- From: Cameron McCormack <cam@mcc.id.au>
- Date: Fri, 06 Jan 2012 09:45:13 +1100
- To: Boris Zbarsky <bzbarsky@MIT.EDU>
- CC: Travis Leithead <travis.leithead@microsoft.com>, Ojan Vafai <ojan@chromium.org>, "public-script-coord@w3.org" <public-script-coord@w3.org>, Allen Wirfs-Brock <allen@wirfs-brock.com>, Ian Hickson <ian@hixie.ch>
Travis Leithead: >> I thought Cameron proposed another alternative, which I much prefer >> over adding another object to the prototype chain: ... >>> We could either make [[HasProperty]] return false for named properties >>> on window despite [[GetOwnProperty]] returning a property descriptor. >>> Or, we could make the window object have a custom [[GetProperty]] >>> instead of [[GetOwnProperty]], so that [[HasProperty]] returns false and >>> [[GetOwnProperty]] returns undefined, while fetching the property off >>> the object still gives you the named property value.
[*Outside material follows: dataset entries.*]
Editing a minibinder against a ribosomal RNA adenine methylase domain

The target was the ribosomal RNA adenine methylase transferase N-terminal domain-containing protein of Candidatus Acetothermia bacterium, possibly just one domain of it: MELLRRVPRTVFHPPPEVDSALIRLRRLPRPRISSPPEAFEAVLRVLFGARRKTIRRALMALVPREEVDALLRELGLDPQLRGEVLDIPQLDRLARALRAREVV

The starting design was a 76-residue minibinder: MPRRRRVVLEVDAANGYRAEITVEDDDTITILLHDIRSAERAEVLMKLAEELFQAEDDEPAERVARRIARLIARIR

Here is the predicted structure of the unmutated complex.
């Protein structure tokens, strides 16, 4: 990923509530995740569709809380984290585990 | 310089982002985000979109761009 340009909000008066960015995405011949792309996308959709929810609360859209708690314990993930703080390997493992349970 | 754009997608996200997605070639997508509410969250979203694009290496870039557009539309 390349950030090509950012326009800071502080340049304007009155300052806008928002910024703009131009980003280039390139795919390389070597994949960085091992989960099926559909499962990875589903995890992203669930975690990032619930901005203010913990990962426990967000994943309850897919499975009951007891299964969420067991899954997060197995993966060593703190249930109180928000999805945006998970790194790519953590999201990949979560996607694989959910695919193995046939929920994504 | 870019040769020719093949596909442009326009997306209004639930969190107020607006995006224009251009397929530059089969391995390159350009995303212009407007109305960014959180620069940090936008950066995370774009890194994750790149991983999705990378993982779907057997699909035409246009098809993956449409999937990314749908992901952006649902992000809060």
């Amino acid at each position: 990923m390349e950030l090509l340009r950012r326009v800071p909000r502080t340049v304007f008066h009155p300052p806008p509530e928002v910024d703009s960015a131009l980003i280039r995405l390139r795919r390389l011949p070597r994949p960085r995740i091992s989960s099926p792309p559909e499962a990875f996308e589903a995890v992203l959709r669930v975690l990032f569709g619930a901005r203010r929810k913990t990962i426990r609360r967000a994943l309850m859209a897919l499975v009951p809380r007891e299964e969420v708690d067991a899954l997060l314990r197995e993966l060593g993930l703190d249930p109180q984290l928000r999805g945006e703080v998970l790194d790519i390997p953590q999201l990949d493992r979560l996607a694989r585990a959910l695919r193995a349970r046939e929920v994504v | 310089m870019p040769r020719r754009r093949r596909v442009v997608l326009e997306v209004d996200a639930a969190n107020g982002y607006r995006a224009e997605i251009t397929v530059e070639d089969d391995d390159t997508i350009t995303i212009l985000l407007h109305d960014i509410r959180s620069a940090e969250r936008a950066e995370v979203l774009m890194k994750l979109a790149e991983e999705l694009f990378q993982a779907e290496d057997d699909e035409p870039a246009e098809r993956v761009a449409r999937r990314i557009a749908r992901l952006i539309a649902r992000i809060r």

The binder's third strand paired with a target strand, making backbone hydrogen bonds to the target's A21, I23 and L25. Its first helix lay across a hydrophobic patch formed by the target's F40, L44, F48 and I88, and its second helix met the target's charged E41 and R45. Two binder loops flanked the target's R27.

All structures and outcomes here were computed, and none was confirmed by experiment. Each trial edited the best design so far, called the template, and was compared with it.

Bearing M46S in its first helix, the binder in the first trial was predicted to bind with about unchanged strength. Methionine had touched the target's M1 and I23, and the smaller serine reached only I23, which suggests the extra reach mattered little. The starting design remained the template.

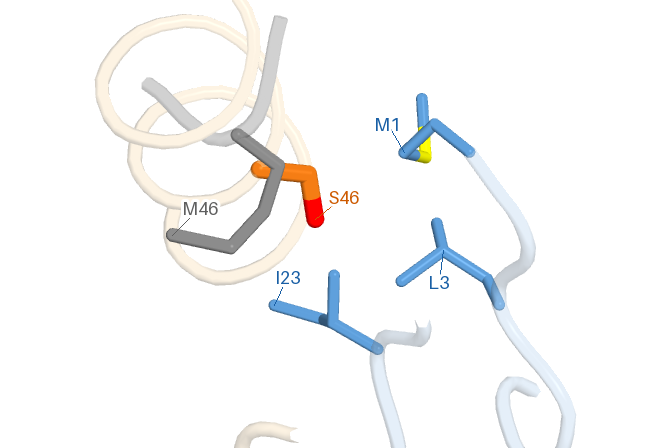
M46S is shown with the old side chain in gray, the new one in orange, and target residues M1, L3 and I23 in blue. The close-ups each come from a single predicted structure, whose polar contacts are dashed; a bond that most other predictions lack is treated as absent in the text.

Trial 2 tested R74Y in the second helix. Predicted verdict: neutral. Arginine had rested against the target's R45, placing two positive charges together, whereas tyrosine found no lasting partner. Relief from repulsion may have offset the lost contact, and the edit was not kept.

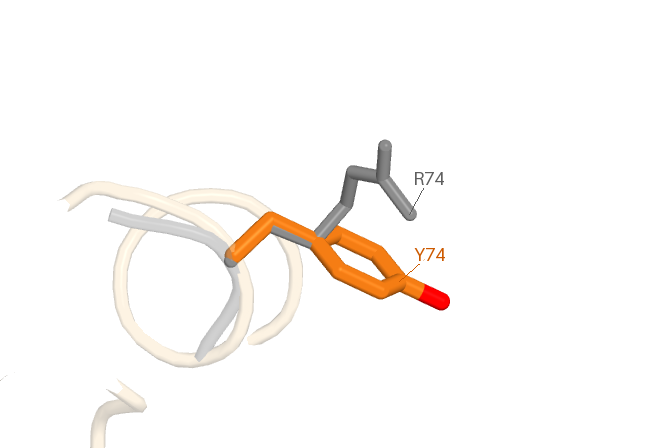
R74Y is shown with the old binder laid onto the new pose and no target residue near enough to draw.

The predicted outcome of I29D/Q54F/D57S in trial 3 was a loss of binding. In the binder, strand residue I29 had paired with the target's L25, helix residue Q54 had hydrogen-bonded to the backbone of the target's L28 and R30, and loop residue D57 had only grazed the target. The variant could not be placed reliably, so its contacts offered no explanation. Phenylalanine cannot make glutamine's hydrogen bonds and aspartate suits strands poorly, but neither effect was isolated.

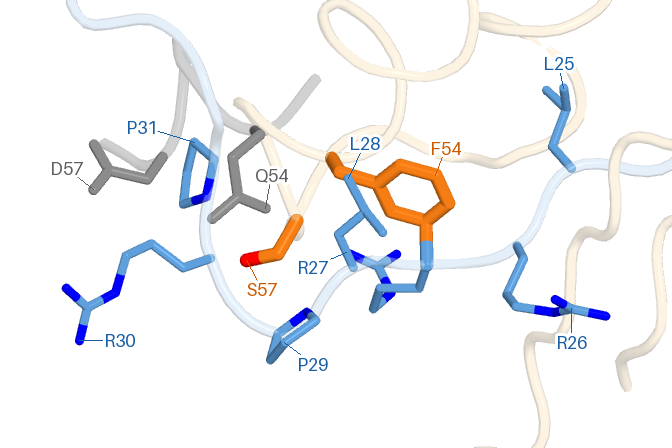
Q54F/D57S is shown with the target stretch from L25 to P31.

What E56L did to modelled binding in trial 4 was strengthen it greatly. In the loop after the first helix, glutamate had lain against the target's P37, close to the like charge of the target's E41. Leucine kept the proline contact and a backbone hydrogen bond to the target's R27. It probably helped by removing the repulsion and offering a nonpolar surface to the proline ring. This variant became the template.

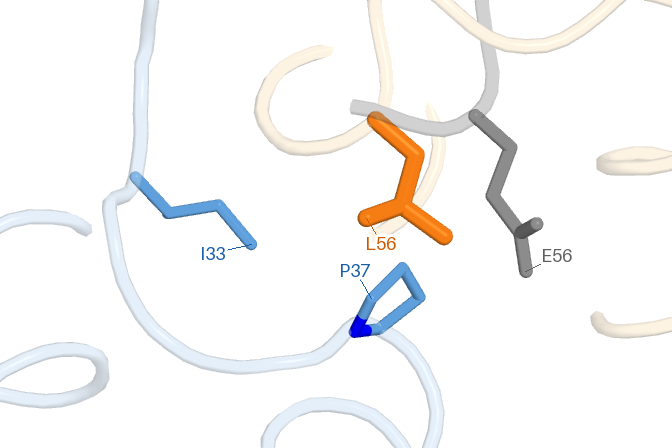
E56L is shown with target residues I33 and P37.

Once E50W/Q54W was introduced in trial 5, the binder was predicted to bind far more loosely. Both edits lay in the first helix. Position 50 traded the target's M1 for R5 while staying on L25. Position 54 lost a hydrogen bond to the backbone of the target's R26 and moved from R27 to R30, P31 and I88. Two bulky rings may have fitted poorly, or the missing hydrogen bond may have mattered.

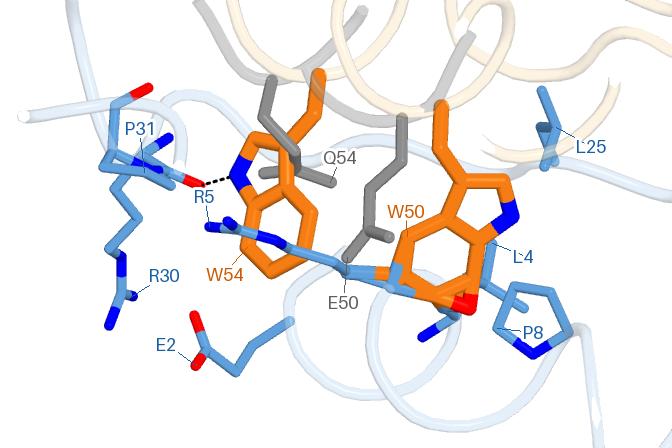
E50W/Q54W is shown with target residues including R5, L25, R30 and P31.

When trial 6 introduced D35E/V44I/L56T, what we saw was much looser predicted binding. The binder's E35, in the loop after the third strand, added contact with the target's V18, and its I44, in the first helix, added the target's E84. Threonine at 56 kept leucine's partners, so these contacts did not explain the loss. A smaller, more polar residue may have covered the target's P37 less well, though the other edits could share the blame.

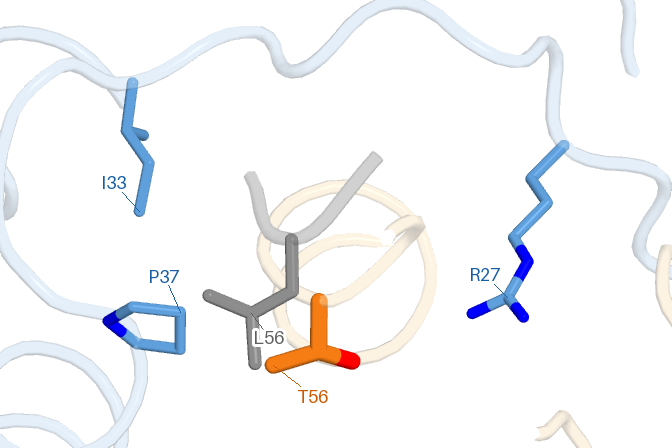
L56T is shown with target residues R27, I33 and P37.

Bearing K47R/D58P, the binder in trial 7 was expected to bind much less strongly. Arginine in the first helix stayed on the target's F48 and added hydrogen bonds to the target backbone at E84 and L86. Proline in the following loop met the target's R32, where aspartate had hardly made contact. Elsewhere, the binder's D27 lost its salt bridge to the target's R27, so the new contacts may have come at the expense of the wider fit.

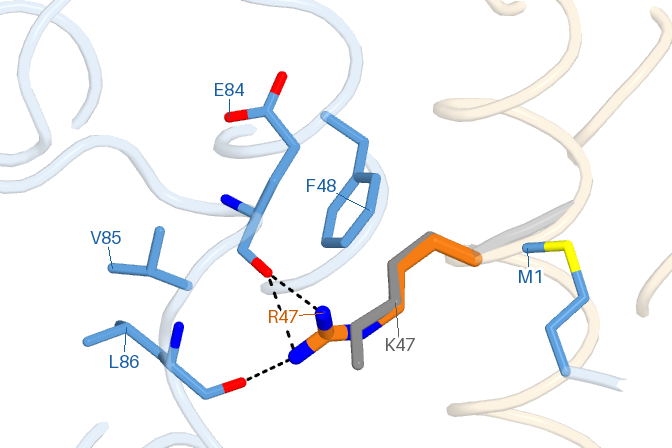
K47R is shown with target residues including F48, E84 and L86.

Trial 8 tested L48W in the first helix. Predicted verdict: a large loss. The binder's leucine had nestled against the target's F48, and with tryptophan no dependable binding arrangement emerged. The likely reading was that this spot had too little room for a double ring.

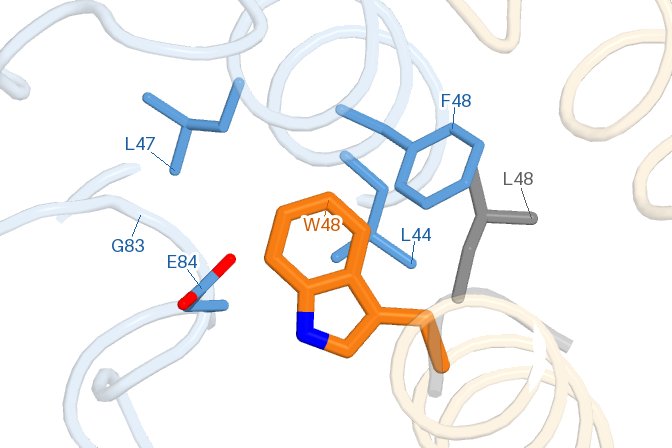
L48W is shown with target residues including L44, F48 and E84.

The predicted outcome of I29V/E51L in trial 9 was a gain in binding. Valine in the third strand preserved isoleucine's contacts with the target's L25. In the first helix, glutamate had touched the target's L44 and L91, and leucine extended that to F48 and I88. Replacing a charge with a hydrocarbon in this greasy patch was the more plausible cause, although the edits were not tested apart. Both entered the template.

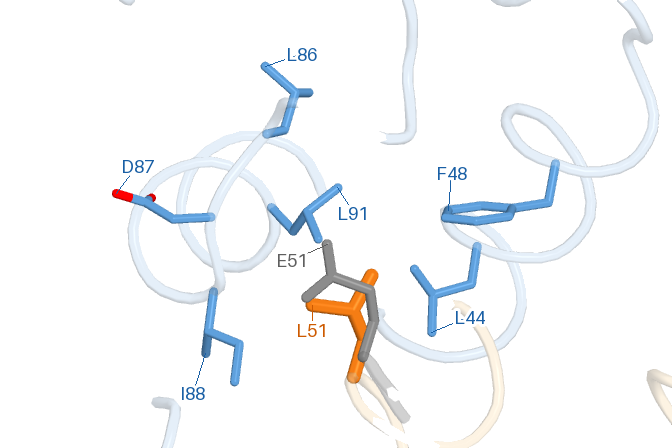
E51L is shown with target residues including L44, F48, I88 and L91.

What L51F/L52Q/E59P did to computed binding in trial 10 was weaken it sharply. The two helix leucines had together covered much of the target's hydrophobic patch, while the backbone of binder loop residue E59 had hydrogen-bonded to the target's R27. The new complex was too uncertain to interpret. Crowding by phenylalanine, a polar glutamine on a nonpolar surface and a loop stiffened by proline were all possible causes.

Boris Zbarsky: > It's not entirely clear to me whether this works for the window in > particular, because as far as I can tell the bareword lookup algorithm > in ES relies on [[HasProperty]] before ever calling [[Get]]. I could > well be wrong on that, though; I don't follow that section of the spec > very well. Right, I don't think either of my proposals Travis quoted will work now, due to this bareword lookup problem. Here is my reading of the ES5 spec for barewords: Bare identifiers are evaluated here: http://people.mozilla.org/~jorendorff/es5.html#sec-11.1.2 which does Identifier Resolution: http://people.mozilla.org/~jorendorff/es5.html#sec-10.3.1 which calls GetIdentifierReference: http://people.mozilla.org/~jorendorff/es5.html#sec-10.2.2.1 where the lexical environment passed to it is the unique "global environment": http://people.mozilla.org/~jorendorff/es5.html#sec-10.2.3 whose Environment Record is an object environment record. GetIdentifierReference calls HasBinding on its Environment Record, which because it is an object environment record is this operation: http://people.mozilla.org/~jorendorff/es5.html#sec-10.2.1.2.1 which calls [[HasProperty]], which will return false for named properties if we define it so. I think the upshot of this is that with named properties exposed on this window object itself, there is no way to have 1. var statements with no assignment shadow the named property with "undefined", and 2. allow bareword identifiers to reference named properties because if [[HasProperty]] returns true, (1) will fail but (2) will work, and if it returns false, (1) will work but (2) will fail.